**Task to carry out:**
Below are lines of data; restate word for word those running from the line containing "acid at each" to the line containing "All structures and", inclusive, and no others.

**Saved entries:**
····················

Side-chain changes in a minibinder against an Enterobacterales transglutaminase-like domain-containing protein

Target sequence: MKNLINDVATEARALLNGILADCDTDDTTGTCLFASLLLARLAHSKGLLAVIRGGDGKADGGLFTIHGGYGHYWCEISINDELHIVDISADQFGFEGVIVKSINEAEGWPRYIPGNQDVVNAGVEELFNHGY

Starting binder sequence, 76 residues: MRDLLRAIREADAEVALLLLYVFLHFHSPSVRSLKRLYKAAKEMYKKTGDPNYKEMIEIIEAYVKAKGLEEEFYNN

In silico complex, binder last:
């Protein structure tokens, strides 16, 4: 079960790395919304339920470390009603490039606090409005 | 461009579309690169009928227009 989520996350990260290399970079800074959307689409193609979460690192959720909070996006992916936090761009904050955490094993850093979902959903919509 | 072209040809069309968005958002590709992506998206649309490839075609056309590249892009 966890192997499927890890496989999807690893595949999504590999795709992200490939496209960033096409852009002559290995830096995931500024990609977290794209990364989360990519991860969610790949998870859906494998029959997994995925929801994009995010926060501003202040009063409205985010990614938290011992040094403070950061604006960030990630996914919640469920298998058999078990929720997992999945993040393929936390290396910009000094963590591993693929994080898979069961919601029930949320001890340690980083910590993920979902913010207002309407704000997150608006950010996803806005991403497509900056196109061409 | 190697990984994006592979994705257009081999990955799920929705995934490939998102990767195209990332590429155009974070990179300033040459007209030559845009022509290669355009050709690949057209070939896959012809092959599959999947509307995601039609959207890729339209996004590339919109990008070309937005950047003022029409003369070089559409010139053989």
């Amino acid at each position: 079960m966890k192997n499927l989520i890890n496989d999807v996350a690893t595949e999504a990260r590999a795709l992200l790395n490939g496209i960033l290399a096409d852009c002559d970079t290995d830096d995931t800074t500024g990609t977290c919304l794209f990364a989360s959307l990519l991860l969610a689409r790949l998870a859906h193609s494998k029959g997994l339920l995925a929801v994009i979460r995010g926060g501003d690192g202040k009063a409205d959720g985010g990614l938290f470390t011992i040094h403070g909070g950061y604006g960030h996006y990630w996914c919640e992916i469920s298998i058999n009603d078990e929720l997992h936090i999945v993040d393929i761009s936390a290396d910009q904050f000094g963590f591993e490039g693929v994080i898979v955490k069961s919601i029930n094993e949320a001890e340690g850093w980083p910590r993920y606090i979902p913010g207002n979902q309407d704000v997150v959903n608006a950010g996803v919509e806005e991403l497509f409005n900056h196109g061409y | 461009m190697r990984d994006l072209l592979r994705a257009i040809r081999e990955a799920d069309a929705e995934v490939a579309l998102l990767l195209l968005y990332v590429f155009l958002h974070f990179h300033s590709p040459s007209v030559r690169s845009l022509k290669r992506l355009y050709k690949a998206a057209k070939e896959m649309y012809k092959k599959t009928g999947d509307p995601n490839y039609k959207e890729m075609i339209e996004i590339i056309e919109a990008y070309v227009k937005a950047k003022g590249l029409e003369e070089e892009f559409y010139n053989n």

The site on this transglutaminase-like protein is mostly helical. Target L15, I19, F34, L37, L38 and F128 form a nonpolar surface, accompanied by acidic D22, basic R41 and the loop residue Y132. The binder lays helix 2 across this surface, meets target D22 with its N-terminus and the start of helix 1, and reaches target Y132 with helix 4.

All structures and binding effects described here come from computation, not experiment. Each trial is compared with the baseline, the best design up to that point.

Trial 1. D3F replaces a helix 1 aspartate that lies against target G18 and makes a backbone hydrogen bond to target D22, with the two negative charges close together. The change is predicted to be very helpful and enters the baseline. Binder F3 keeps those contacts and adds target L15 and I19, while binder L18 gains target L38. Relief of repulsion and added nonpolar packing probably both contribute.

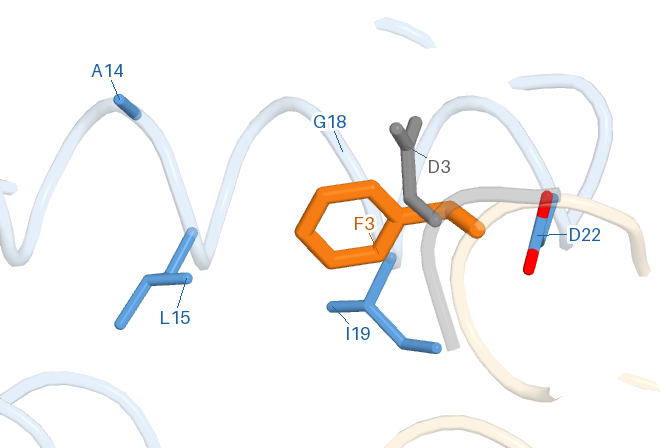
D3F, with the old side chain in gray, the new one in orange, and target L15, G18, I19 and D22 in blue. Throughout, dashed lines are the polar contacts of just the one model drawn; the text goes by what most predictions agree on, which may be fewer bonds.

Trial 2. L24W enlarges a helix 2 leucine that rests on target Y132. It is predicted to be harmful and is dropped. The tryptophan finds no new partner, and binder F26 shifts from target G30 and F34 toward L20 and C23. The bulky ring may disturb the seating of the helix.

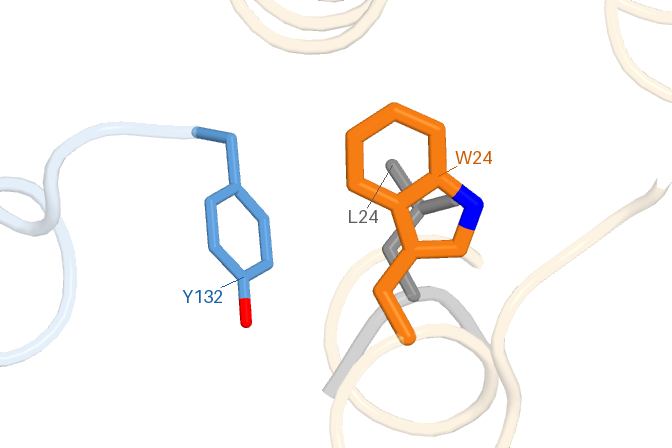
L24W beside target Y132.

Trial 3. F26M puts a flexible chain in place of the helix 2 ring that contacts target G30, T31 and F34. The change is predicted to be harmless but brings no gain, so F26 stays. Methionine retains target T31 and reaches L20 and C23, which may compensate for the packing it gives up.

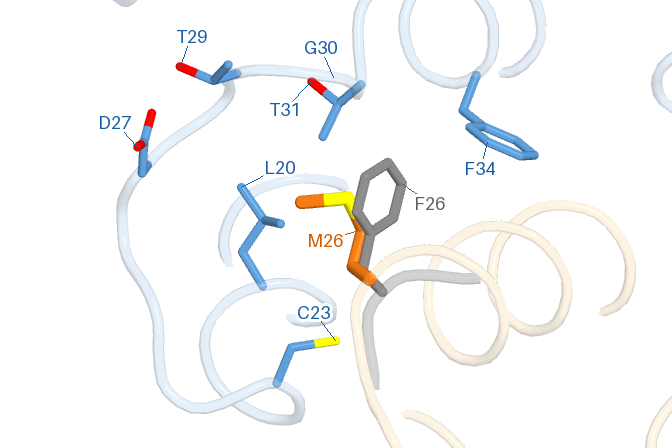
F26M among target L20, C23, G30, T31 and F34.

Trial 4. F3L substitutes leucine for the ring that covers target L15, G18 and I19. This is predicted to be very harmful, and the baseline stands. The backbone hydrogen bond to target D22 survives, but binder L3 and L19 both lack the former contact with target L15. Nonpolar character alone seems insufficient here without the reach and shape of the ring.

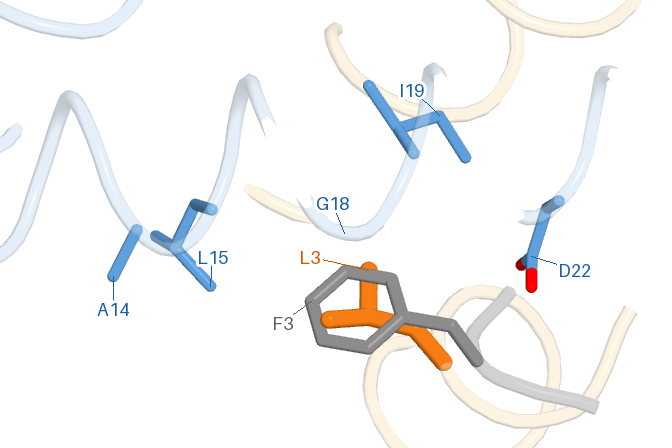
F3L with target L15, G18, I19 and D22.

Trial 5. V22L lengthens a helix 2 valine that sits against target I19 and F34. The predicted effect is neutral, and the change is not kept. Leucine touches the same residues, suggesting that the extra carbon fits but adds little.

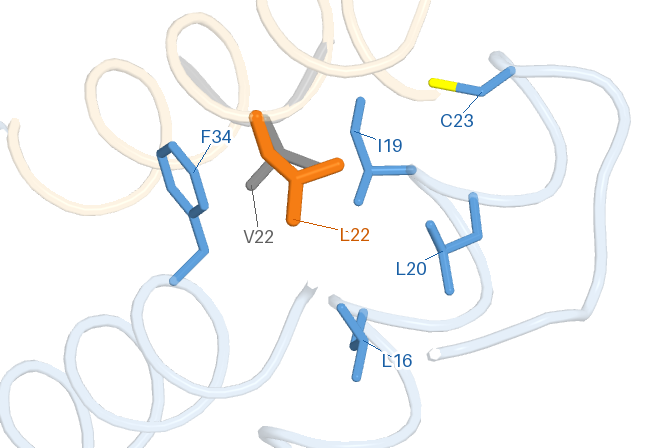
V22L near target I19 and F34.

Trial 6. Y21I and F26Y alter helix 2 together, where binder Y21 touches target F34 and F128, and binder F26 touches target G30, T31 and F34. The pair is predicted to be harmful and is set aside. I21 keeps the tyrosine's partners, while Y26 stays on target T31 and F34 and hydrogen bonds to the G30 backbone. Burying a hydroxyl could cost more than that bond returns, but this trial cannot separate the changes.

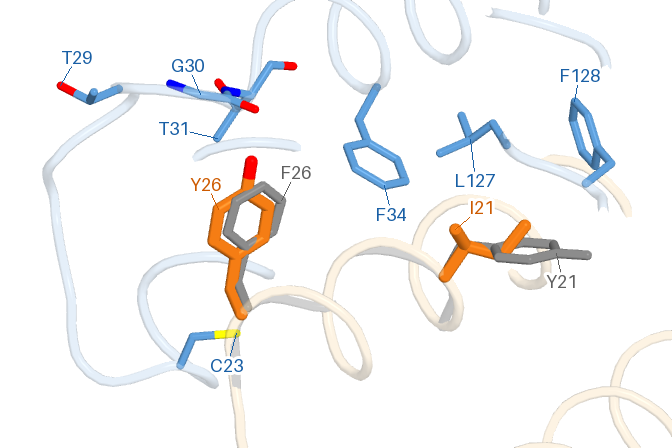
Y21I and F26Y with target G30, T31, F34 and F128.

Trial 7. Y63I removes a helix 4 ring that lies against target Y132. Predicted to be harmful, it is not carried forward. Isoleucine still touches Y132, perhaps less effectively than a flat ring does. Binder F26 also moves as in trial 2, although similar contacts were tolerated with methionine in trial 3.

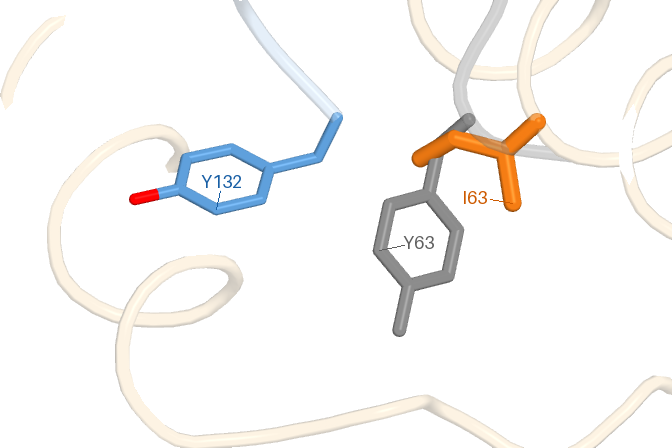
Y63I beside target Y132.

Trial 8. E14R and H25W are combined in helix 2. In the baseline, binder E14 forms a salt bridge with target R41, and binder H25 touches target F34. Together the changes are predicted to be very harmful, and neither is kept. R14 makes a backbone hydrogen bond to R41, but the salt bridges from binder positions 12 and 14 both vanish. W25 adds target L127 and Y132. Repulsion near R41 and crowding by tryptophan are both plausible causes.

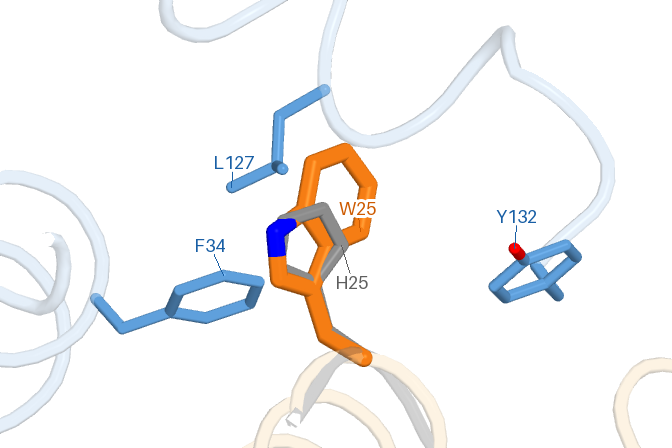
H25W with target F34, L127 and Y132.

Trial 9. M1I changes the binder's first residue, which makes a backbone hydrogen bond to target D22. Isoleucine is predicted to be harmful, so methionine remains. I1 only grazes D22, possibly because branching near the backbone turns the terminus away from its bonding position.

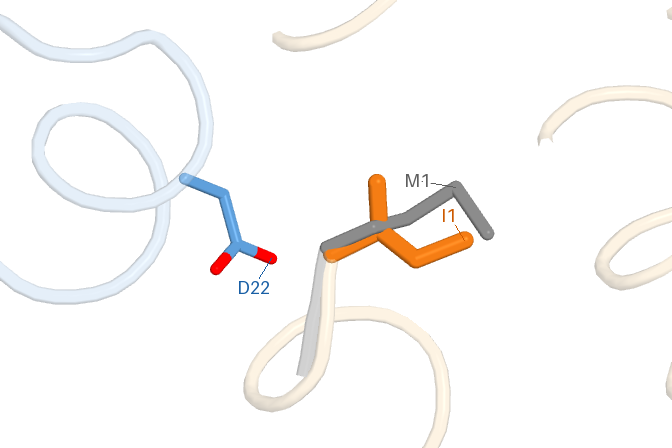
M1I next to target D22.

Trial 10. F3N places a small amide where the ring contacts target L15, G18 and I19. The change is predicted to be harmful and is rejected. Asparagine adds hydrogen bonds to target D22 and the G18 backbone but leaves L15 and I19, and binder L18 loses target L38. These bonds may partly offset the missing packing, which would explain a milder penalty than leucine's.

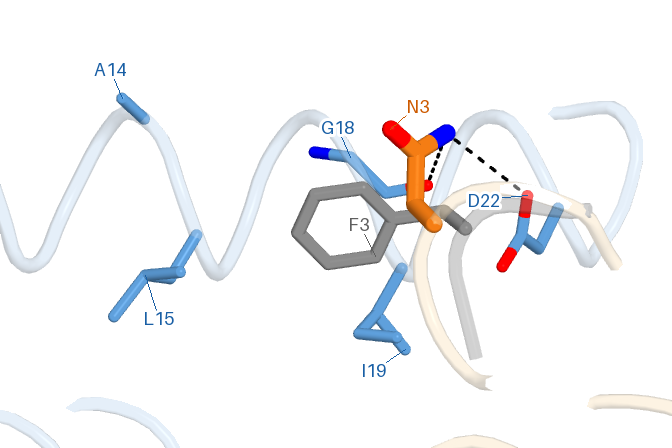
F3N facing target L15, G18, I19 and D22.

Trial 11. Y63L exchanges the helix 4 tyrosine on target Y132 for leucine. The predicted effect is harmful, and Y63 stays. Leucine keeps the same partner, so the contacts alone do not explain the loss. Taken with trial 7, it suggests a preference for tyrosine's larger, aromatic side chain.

····················

**Result of the task:**
């Amino acid at each position: 079960m966890k192997n499927l989520i890890n496989d999807v996350a690893t595949e999504a990260r590999a795709l992200l790395n490939g496209i960033l290399a096409d852009c002559d970079t290995d830096d995931t800074t500024g990609t977290c919304l794209f990364a989360s959307l990519l991860l969610a689409r790949l998870a859906h193609s494998k029959g997994l339920l995925a929801v994009i979460r995010g926060g501003d690192g202040k009063a409205d959720g985010g990614l938290f470390t011992i040094h403070g909070g950061y604006g960030h996006y990630w996914c919640e992916i469920s298998i058999n009603d078990e929720l997992h936090i999945v993040d393929i761009s936390a290396d910009q904050f000094g963590f591993e490039g693929v994080i898979v955490k069961s919601i029930n094993e949320a001890e340690g850093w980083p910590r993920y606090i979902p913010g207002n979902q309407d704000v997150v959903n608006a950010g996803v919509e806005e991403l497509f409005n900056h196109g061409y | 461009m190697r990984d994006l072209l592979r994705a257009i040809r081999e990955a799920d069309a929705e995934v490939a579309l998102l990767l195209l968005y990332v590429f155009l958002h974070f990179h300033s590709p040459s007209v030559r690169s845009l022509k290669r992506l355009y050709k690949a998206a057209k070939e896959m649309y012809k092959k599959t009928g999947d509307p995601n490839y039609k959207e890729m075609i339209e996004i590339i056309e919109a990008y070309v227009k937005a950047k003022g590249l029409e003369e070089e892009f559409y010139n053989n």

The site on this transglutaminase-like protein is mostly helical. Target L15, I19, F34, L37, L38 and F128 form a nonpolar surface, accompanied by acidic D22, basic R41 and the loop residue Y132. The binder lays helix 2 across this surface, meets target D22 with its N-terminus and the start of helix 1, and reaches target Y132 with helix 4.

All structures and binding effects described here come from computation, not experiment. Each trial is compared with the baseline, the best design up to that point.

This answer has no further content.